=== Begin Enclosure ===
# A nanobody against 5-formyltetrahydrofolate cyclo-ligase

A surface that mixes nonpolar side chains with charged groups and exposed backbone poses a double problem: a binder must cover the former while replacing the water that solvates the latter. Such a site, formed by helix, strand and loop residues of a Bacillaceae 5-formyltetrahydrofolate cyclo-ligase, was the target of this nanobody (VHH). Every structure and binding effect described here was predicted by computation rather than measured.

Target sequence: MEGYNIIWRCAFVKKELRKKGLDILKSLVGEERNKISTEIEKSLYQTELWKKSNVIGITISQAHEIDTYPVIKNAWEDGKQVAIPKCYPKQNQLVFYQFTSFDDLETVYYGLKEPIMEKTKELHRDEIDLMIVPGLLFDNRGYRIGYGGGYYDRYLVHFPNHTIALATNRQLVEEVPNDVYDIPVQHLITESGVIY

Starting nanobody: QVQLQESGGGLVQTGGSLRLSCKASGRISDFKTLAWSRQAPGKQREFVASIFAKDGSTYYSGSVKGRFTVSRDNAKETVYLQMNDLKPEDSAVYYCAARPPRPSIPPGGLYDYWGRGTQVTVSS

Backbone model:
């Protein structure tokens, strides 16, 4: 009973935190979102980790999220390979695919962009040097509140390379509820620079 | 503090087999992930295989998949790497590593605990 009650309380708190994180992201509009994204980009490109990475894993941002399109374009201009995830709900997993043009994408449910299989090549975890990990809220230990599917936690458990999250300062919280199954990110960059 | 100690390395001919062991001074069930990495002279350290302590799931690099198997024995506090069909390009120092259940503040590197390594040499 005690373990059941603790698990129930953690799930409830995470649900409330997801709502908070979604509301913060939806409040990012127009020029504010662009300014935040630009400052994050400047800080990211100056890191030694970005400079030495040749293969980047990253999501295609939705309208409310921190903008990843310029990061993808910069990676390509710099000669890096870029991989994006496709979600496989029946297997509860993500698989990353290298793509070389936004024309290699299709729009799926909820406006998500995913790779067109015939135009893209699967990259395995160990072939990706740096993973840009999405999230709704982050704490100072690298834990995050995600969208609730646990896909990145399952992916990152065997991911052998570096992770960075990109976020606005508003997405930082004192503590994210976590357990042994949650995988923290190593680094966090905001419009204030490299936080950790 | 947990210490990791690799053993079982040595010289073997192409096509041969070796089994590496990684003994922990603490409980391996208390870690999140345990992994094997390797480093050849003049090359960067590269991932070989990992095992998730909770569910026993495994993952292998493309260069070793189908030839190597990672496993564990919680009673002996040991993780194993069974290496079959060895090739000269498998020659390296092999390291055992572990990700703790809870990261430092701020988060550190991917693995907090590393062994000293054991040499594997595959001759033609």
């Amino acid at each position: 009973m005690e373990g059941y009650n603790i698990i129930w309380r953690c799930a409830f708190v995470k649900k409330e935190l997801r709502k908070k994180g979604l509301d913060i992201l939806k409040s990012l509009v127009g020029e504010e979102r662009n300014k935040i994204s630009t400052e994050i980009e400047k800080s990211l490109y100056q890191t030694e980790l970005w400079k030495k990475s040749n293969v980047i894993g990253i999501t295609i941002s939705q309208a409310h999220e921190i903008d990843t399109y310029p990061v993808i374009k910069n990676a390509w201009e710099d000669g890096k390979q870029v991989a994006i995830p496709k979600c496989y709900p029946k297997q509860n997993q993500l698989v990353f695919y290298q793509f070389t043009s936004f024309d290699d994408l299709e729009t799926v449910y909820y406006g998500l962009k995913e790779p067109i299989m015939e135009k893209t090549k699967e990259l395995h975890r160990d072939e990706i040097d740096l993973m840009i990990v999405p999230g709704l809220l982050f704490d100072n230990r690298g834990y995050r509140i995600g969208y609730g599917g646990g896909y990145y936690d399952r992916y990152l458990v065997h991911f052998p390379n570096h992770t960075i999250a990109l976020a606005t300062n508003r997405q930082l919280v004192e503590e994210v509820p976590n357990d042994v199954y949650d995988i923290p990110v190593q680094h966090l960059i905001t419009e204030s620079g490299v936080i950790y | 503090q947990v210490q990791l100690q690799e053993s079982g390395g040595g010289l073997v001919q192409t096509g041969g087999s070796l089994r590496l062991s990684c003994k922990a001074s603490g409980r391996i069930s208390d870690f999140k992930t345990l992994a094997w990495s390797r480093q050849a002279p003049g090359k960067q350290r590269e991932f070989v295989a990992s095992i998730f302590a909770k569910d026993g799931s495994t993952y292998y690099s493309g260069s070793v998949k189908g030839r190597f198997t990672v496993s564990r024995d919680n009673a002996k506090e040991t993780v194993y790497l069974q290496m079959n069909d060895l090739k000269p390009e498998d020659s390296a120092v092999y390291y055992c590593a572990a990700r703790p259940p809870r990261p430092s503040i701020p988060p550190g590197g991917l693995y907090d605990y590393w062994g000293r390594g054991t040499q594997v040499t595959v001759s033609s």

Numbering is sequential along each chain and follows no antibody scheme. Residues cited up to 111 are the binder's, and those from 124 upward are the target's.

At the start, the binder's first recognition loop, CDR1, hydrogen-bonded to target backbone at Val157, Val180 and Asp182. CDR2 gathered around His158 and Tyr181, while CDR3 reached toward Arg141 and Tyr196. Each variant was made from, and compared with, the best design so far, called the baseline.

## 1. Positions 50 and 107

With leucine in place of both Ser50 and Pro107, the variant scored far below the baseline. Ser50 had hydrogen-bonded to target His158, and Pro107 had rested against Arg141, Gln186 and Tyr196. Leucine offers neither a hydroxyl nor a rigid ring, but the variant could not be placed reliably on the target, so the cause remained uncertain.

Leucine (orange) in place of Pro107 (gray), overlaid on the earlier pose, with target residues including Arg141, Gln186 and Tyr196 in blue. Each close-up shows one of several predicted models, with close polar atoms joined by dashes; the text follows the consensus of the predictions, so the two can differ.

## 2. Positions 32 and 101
=== End Enclosure ===
=== Begin Enclosure ===
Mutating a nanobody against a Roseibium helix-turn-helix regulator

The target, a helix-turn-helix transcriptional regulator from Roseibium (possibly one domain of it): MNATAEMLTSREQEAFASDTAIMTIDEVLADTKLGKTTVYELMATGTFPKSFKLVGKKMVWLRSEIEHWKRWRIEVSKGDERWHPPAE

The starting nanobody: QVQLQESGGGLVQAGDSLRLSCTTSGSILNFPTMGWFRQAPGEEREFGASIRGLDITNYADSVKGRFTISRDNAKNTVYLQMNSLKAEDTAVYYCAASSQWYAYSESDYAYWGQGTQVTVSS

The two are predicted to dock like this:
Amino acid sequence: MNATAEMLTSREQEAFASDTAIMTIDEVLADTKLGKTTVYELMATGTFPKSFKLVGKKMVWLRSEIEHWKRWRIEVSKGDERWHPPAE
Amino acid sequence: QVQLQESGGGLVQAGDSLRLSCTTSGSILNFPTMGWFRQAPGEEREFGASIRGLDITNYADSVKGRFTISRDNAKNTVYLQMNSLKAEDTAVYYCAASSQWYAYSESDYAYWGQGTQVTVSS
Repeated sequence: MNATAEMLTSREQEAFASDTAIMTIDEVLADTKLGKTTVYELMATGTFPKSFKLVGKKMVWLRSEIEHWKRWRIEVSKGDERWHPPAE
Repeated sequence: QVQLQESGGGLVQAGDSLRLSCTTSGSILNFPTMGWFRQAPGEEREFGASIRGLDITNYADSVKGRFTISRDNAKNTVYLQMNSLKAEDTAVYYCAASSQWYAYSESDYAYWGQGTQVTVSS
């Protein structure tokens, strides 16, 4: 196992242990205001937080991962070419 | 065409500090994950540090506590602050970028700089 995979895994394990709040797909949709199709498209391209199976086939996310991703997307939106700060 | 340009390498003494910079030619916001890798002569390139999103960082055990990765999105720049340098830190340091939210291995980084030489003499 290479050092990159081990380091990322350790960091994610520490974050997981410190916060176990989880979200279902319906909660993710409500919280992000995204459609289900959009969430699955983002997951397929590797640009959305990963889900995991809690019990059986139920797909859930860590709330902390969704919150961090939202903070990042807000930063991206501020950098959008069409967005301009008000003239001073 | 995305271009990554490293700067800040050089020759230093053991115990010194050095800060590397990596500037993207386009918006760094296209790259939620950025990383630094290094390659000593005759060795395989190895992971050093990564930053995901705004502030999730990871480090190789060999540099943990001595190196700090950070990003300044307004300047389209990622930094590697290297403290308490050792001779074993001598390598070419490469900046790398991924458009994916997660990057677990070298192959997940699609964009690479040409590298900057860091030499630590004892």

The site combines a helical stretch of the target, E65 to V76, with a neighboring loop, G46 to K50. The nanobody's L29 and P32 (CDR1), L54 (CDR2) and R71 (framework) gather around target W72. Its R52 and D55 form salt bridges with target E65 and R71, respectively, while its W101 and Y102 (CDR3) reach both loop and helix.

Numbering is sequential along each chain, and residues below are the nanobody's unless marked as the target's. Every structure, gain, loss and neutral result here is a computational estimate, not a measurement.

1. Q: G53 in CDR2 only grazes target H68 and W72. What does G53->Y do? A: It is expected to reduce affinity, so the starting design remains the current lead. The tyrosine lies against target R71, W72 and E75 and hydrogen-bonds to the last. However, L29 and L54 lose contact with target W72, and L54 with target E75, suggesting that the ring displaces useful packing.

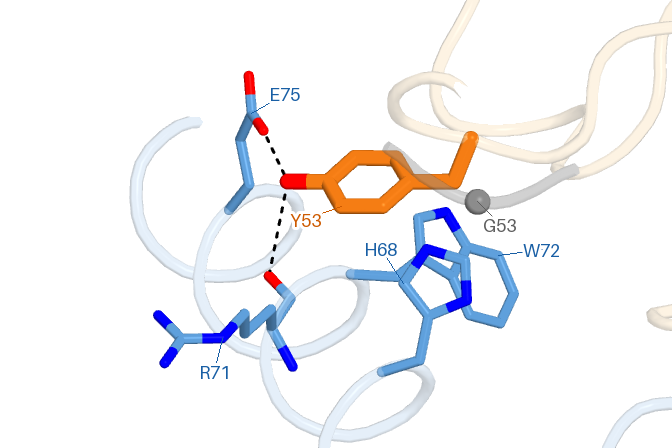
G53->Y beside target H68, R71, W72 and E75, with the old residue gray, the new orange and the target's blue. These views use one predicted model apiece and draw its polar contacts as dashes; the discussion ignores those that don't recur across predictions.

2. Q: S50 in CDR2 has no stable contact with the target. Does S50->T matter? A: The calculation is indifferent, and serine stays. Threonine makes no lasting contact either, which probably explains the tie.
=== End Enclosure ===
=== Begin Enclosure ===
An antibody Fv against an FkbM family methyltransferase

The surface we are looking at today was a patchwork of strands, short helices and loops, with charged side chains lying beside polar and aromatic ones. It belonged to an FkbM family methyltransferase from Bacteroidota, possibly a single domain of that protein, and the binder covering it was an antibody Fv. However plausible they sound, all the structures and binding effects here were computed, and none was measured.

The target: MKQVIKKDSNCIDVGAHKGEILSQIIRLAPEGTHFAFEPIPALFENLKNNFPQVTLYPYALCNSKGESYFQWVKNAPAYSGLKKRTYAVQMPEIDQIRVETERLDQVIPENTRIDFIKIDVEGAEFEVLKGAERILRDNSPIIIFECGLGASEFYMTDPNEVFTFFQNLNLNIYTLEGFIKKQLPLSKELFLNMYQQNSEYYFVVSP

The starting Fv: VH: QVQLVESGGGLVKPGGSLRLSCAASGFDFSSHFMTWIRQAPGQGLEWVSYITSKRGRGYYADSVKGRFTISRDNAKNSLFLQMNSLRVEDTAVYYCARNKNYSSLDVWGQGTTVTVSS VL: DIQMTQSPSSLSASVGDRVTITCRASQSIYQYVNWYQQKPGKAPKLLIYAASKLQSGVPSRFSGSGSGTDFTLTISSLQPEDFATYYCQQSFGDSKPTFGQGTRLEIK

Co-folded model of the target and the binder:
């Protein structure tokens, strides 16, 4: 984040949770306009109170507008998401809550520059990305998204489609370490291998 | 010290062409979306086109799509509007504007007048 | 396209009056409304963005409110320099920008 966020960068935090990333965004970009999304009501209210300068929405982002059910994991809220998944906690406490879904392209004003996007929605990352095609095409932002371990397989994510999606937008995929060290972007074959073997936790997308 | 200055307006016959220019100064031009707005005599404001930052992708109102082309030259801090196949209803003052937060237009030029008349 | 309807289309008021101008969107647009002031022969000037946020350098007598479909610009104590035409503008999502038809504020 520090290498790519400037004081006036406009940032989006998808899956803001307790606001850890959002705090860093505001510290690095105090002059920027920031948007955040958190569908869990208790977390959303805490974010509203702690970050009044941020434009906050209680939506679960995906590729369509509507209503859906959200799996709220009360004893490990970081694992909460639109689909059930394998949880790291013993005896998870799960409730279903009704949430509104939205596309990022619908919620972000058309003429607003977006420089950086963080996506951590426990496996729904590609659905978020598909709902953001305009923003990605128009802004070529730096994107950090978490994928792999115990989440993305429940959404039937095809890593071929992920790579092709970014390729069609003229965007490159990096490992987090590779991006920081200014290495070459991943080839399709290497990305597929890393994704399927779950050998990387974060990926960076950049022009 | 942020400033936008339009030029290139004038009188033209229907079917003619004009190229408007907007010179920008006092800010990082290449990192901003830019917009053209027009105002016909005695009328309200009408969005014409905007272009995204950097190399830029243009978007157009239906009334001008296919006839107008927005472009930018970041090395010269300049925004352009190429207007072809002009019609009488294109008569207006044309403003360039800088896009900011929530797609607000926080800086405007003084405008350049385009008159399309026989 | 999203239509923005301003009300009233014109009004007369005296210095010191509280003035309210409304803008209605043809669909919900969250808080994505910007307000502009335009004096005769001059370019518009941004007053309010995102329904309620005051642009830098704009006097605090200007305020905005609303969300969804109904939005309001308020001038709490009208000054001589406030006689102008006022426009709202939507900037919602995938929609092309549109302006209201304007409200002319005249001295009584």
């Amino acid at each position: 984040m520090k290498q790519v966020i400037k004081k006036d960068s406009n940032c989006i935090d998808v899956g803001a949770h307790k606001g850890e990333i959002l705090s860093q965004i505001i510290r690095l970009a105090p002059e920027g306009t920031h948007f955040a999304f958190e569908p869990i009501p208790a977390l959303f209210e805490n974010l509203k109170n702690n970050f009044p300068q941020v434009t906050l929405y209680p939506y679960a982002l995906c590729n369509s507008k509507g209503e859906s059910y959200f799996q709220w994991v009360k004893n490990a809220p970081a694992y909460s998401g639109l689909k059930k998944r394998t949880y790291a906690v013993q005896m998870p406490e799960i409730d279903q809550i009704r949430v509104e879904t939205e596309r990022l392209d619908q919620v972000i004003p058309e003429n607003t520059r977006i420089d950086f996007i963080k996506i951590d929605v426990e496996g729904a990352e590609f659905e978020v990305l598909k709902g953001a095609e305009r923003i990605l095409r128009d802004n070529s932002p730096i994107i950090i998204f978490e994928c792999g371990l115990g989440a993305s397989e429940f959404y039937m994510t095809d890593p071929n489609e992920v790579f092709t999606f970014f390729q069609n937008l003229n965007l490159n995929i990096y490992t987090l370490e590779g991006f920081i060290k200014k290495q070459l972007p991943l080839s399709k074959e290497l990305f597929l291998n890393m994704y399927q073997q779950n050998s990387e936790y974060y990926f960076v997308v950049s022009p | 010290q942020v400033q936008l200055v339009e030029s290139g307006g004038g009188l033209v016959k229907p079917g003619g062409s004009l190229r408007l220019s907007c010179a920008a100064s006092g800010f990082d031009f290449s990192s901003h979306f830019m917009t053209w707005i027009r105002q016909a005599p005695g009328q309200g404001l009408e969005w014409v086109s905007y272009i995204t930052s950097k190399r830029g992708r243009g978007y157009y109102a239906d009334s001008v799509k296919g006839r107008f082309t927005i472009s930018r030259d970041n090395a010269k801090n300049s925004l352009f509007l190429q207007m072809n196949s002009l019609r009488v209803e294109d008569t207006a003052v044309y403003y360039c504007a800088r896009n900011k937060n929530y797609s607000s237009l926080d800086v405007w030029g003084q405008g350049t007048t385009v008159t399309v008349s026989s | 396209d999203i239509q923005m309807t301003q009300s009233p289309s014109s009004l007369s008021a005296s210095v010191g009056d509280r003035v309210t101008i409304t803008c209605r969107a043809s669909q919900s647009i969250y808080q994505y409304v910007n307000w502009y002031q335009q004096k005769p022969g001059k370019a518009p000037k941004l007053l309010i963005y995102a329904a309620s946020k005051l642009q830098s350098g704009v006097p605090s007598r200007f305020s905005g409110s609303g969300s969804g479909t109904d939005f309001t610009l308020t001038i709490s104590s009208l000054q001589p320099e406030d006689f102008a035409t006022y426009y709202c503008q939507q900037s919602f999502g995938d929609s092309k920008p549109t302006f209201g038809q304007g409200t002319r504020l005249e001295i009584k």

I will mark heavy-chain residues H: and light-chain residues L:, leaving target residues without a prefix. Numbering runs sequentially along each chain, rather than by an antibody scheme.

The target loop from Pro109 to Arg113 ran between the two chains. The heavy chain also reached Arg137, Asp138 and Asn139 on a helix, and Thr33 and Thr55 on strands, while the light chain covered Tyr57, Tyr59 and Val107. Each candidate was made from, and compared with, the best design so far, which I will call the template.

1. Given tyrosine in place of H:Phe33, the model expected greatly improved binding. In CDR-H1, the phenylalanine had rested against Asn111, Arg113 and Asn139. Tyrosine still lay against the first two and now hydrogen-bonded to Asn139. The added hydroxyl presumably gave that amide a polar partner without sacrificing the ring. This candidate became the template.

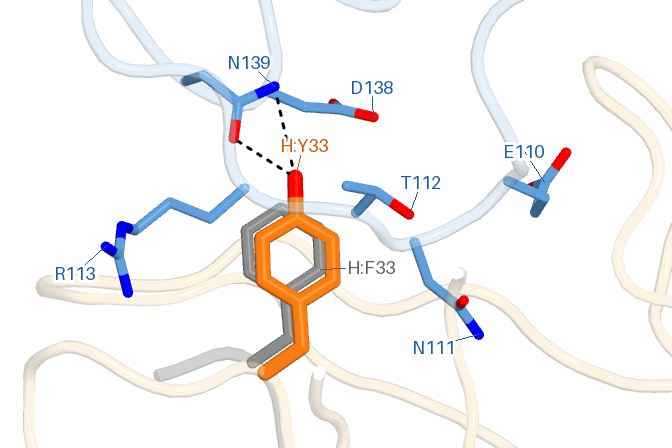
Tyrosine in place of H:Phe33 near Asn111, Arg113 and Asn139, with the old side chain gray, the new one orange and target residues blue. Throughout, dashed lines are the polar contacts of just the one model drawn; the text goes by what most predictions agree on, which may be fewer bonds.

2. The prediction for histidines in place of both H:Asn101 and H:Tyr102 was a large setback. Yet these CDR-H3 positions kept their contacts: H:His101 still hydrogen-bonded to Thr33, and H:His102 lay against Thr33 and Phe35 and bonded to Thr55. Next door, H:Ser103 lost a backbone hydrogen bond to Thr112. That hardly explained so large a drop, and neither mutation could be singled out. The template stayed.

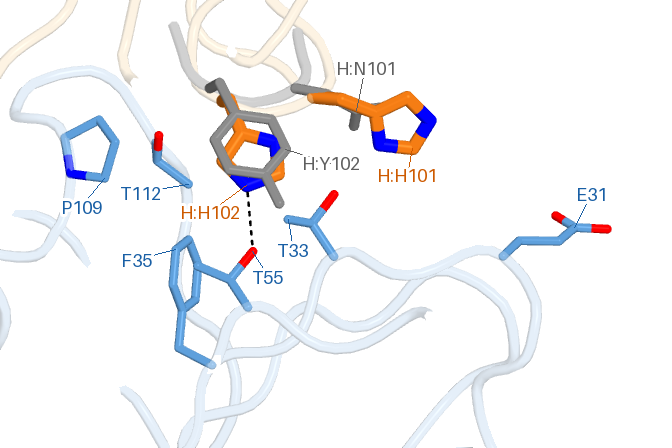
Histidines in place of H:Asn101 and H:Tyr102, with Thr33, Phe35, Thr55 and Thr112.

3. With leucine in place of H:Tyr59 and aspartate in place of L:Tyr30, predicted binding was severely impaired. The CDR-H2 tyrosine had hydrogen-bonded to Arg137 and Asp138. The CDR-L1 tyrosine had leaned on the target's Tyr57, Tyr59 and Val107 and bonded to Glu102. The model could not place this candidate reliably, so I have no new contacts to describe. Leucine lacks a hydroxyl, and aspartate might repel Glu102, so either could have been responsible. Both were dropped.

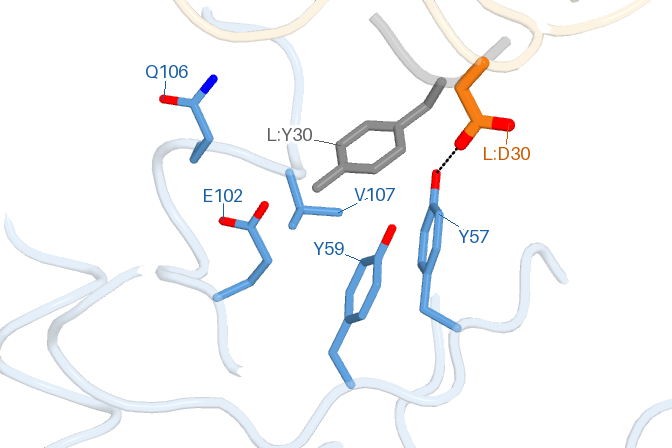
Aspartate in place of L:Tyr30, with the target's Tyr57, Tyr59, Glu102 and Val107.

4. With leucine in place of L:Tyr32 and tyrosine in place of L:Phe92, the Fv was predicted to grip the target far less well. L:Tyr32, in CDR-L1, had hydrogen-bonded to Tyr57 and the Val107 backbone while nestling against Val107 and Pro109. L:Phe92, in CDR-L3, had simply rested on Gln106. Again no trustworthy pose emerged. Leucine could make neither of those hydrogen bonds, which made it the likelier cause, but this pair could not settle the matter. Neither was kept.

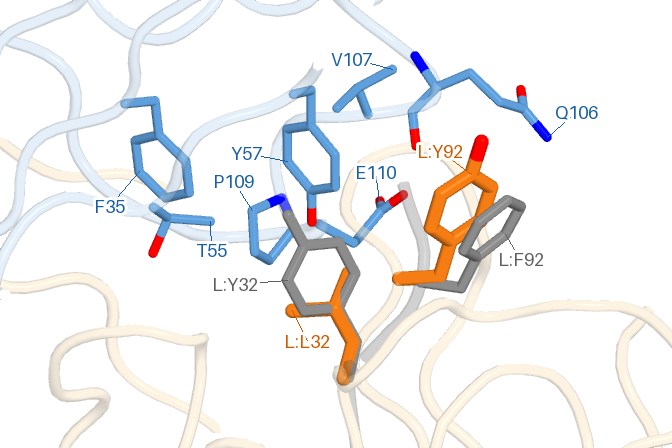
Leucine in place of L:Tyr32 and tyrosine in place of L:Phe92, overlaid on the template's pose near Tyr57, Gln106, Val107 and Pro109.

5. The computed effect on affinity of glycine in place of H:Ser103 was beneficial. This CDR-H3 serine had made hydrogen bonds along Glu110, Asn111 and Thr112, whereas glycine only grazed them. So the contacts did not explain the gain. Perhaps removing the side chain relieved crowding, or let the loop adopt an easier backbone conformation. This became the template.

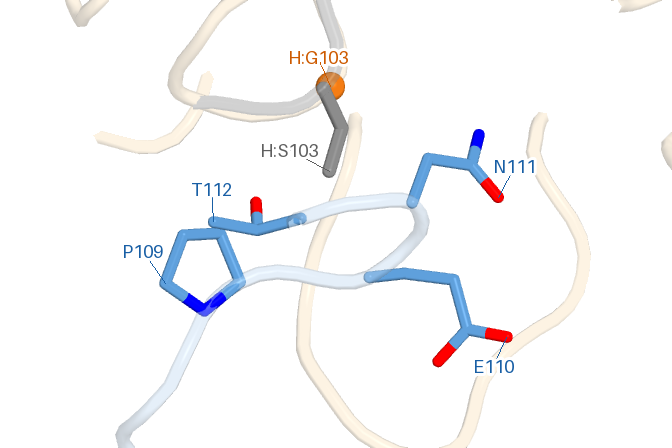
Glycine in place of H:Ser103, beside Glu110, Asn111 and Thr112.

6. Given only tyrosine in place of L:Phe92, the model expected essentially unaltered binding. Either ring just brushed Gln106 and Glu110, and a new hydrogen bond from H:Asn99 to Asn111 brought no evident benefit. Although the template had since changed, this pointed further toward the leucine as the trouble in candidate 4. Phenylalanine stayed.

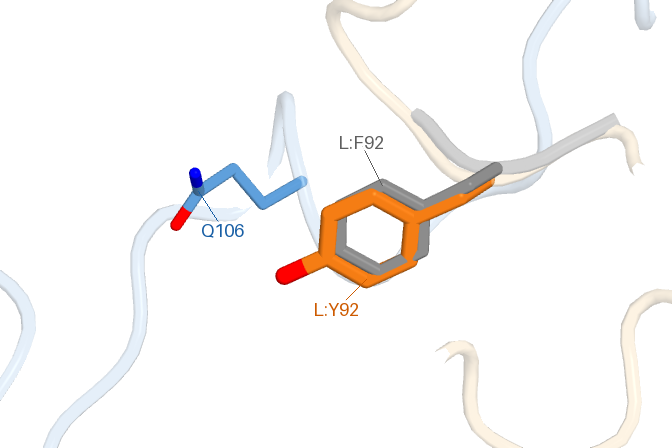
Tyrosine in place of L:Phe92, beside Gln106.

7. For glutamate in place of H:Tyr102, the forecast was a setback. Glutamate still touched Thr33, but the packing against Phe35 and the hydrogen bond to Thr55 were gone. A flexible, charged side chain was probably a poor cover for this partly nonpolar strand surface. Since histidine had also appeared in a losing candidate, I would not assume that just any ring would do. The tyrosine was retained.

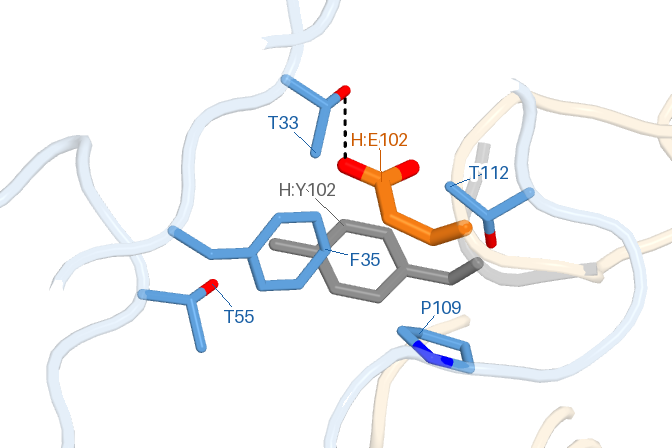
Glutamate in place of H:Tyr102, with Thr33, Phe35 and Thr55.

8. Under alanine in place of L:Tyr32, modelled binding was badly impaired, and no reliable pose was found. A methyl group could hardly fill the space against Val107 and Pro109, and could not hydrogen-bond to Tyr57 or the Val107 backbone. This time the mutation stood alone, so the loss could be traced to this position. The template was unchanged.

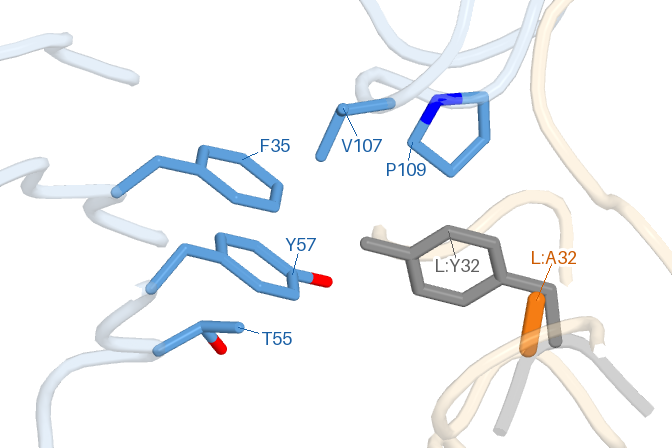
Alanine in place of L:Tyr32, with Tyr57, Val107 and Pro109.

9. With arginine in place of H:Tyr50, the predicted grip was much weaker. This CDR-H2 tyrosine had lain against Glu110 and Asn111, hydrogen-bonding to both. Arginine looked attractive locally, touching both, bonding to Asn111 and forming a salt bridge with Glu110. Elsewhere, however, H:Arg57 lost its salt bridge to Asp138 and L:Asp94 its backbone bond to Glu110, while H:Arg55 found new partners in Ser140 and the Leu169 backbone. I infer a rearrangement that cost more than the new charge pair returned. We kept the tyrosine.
=== End Enclosure ===
WHAT TO DO |
All of the lines above that carry the string "Roseibium" need to be found and copied.

EXERCISE SOLUTION |
Mutating a nanobody against a Roseibium helix-turn-helix regulator
The target, a helix-turn-helix transcriptional regulator from Roseibium (possibly one domain of it): MNATAEMLTSREQEAFASDTAIMTIDEVLADTKLGKTTVYELMATGTFPKSFKLVGKKMVWLRSEIEHWKRWRIEVSKGDERWHPPAE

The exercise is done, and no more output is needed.